The 2020 highs came amidst a rout of global stock and commodity markets as the covid-19 pandemic swept across the globe forcing countries to lock down their populations, resulting in a slump in economic activity.

The Australian Dollar is considered a 'high beta' currency that tends to track moves in global markets, meaning the post-March recovery in equities and commodities has benefited the Aussie currency.

Interestingly however, the Australian Dollar did not lose out to Sterling over the course of the past week when a substantial market correction lead by the U.S. tech sector saw trillions wiped of global markets.

Instead, the GBP/AUD exchange rate has fallen, suggesting those watching the pair can no longer rely on the assumption that one driver of potential upside is the state of global markets.

In short, because GBP/AUD falls in both 'risk on' and 'risk off' markets the bias certainly favours the Australian Dollar at this juncture.

The focus of Sterling's woes lies with a noted deterioration in sentiment surrounding Brexit trade negotiations that has seen markets lower their expectation for a deal being struck by year-end.

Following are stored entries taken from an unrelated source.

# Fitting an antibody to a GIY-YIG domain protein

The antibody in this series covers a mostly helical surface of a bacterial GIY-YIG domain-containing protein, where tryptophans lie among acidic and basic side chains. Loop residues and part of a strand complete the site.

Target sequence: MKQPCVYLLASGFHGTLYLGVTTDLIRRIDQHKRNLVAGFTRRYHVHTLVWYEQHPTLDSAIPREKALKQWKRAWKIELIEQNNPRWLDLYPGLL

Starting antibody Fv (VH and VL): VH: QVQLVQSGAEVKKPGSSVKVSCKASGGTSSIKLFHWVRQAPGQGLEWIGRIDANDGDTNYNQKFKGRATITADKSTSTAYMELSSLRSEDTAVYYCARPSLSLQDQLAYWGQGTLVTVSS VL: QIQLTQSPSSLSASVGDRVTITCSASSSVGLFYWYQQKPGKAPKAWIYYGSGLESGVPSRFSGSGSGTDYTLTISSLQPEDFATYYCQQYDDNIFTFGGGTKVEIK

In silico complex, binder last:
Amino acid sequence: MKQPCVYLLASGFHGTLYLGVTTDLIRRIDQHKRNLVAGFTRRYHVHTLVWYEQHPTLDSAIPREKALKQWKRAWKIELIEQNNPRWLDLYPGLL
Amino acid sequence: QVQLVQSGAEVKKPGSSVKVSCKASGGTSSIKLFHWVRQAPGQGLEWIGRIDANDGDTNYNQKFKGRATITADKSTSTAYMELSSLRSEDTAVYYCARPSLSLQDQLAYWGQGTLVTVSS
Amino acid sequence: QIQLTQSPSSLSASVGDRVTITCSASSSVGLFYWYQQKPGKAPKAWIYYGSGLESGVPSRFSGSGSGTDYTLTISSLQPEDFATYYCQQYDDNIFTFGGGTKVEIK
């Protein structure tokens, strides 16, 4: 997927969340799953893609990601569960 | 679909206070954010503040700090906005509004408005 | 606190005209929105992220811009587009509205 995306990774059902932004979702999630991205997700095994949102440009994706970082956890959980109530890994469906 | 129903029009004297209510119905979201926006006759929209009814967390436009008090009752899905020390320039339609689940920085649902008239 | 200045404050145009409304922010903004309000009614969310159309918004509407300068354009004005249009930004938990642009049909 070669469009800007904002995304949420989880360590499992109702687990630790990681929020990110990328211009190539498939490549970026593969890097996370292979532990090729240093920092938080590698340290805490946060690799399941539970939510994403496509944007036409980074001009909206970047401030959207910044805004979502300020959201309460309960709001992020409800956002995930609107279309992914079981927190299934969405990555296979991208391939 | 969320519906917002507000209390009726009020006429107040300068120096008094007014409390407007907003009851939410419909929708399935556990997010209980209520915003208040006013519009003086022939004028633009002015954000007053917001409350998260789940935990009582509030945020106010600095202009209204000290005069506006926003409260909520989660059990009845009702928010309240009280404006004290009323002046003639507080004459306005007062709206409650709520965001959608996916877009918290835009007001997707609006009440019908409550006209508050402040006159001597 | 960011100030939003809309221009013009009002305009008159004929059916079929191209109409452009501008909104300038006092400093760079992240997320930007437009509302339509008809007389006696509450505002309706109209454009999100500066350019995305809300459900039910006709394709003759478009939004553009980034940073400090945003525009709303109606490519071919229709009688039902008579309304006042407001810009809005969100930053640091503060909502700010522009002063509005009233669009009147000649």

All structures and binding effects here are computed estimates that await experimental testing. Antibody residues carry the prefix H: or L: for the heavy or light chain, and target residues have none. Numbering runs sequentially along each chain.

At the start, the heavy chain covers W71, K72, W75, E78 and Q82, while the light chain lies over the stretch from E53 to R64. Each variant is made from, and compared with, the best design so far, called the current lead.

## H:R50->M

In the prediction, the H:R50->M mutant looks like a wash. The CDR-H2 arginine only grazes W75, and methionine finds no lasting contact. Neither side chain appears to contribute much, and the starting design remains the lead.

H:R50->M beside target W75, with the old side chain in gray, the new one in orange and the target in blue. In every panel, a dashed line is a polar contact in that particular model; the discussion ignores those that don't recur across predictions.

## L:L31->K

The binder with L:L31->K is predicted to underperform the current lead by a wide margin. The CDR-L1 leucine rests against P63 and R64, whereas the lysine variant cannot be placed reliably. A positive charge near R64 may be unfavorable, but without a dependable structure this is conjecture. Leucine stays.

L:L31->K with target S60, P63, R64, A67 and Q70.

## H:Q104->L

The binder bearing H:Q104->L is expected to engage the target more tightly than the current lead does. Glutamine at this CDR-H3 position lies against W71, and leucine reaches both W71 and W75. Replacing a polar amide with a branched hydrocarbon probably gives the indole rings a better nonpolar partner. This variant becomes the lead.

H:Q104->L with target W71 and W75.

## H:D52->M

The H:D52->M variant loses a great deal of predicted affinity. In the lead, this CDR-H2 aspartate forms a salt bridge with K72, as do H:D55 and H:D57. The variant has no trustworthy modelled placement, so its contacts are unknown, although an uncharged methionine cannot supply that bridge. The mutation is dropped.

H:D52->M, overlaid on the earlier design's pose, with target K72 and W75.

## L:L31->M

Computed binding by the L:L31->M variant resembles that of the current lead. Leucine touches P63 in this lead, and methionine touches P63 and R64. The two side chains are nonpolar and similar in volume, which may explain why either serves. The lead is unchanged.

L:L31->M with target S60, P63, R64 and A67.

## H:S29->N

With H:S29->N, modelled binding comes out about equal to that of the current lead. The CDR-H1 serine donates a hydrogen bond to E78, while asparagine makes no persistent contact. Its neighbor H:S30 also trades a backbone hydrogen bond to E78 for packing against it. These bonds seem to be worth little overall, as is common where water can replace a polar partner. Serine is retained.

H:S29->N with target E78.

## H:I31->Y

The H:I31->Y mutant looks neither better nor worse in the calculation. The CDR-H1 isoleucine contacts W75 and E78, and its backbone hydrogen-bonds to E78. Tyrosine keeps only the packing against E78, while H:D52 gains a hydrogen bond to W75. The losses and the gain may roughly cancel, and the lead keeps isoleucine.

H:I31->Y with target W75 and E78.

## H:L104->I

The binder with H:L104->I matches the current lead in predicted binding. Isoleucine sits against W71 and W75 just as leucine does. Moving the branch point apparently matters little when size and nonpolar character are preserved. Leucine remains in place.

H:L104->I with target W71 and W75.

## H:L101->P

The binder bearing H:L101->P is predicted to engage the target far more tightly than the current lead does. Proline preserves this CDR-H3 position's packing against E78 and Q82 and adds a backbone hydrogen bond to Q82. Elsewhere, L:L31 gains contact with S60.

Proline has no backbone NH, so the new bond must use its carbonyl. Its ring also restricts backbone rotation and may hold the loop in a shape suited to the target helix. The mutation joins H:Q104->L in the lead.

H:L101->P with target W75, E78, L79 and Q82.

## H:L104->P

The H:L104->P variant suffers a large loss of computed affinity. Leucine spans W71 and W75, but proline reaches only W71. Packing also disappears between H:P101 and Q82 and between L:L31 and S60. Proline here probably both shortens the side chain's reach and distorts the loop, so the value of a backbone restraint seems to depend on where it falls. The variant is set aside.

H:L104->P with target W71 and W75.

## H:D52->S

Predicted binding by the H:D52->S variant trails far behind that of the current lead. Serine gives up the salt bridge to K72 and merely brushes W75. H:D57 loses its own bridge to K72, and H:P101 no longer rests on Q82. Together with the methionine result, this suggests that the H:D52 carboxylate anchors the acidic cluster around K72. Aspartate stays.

Tensions have risen this week after the UK signalled it would bring forward legislation this week that would override some of the elements of the withdrawal treaty struck with EU in 2019 pertaining to Northern Ireland.

The UK says this is necessary to tie-up ambiguities concerning the future functioning of the UK market, while critics say it amounts to a breach of international law and would hurt the UK's standing on the international stage.

Either way, the theatrics surrounding Brexit negotiations are certainly back in focus and nerves are expected to remain elevated right through to a crunch October summit of EU leaders that would ultimately determine whether a deal is achieved or not.

Expect downside pressures to ease at some point as traders will not like to be overly exposed to Sterling downside heading into October in case a deal is in fact struck.

"GBP bears may be assuming little will come from this week’s trade talks, although as ever it seems with politics and Brexit, there is an expectation that even if this week’s talks fail, there might yet be an 11th hour positive result before the 15 October deadline," says Clyde Wardle, Senior EM FX Strategist at HSBC.

Given this expectation, we would suggest that levels below the 2020 low at 1.7696 in GBP/AUD could start to look too cheap.

Data out of Australia over the past 24 hours has meanwhile been on the supportive side. Consumer sentiment rebounded 18% in September having fallen 10% in August.

Both the current conditions and future expectations indexes rose 14% and 21% respectively in September.

"Westpac Consumer Sentiment bounced sharply in Sep even with data confirming Australia's first recession in 30 years. The index is just below levels at the end of 2019. The headline print jumped from 79.5 to 93.8, and somewhat surprising was the 14.9% jump in sentiment in Victoria," says a note from TD Securities.

Further data showed new lending for housing rose 8.9% in July, taking it back towards pre‑lockdown levels and suggests the housing market will firm. Economists at CBA have upgraded their house price forecasts as a result and are now looking for a national peak to trough fall of 6% (previously: 10%).

Owner-occupier approvals (excluding refinancing) rose +10.7% m/m which makes for the largest jump in nearly 10 years, with investor approvals +3.5% m/m, up for the 2nd month.